* Exercise
Pick every line out of the entries below that holds the string "first", and report them.

* Records shown
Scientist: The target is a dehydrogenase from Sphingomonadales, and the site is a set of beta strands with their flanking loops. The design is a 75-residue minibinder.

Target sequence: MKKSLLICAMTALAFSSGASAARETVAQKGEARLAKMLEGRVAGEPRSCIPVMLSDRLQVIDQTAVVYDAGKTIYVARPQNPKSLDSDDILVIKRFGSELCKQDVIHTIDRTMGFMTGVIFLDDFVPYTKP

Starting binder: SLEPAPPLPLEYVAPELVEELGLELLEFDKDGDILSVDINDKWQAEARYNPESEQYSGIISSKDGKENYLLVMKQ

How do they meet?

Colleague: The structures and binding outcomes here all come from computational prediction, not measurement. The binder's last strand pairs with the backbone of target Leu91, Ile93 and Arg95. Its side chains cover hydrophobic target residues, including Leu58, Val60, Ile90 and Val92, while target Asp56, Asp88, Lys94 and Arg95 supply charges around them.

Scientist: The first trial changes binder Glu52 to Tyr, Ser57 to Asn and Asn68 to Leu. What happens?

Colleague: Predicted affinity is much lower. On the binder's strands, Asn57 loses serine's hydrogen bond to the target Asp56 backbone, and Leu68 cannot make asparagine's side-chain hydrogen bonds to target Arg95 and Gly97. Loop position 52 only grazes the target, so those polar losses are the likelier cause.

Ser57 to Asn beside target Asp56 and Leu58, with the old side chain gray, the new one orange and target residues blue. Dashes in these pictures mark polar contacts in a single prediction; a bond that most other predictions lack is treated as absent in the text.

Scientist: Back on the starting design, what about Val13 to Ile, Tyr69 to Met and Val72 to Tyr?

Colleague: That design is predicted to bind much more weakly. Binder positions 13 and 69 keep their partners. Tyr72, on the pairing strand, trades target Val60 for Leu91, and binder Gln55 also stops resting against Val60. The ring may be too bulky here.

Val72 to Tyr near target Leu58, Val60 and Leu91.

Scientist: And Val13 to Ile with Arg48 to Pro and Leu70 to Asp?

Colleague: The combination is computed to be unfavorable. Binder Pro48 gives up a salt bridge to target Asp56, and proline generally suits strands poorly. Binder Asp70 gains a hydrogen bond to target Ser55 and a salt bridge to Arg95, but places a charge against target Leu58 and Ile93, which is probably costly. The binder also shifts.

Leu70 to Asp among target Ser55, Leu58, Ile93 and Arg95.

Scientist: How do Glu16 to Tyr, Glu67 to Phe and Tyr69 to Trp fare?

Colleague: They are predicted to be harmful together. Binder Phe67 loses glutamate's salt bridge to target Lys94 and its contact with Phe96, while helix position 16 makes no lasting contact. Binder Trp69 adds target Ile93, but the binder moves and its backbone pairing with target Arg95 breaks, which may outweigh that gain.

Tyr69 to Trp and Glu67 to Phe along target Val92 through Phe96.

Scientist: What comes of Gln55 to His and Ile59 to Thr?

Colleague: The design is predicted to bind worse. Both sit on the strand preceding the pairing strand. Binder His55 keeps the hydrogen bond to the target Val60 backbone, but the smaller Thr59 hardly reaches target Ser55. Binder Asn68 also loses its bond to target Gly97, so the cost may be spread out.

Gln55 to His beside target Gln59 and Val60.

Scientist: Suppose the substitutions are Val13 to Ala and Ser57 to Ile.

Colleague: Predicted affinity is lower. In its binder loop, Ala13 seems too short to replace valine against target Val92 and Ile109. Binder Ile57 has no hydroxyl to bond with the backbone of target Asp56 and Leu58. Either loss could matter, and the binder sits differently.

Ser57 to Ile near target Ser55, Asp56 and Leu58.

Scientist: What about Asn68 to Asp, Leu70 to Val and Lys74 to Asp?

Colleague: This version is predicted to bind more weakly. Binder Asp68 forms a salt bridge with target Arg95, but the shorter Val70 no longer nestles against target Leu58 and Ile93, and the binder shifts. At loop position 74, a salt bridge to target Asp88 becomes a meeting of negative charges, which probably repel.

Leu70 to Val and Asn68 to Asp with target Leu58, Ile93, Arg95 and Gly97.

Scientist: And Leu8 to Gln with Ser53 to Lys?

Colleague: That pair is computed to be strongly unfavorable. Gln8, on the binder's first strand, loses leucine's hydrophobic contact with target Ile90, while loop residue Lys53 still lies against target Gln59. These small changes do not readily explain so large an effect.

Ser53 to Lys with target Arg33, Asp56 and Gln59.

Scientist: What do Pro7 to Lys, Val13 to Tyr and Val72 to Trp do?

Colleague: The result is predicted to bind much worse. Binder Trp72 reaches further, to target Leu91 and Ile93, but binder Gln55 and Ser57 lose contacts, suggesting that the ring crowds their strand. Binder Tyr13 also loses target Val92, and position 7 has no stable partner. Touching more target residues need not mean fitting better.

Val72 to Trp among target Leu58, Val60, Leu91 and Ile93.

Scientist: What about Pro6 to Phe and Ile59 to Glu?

* Solution to this problem
Scientist: The first trial changes binder Glu52 to Tyr, Ser57 to Asn and Asn68 to Leu. What happens?
Colleague: That pair is computed to be strongly unfavorable. Gln8, on the binder's first strand, loses leucine's hydrophobic contact with target Ile90, while loop residue Lys53 still lies against target Gln59. These small changes do not readily explain so large an effect.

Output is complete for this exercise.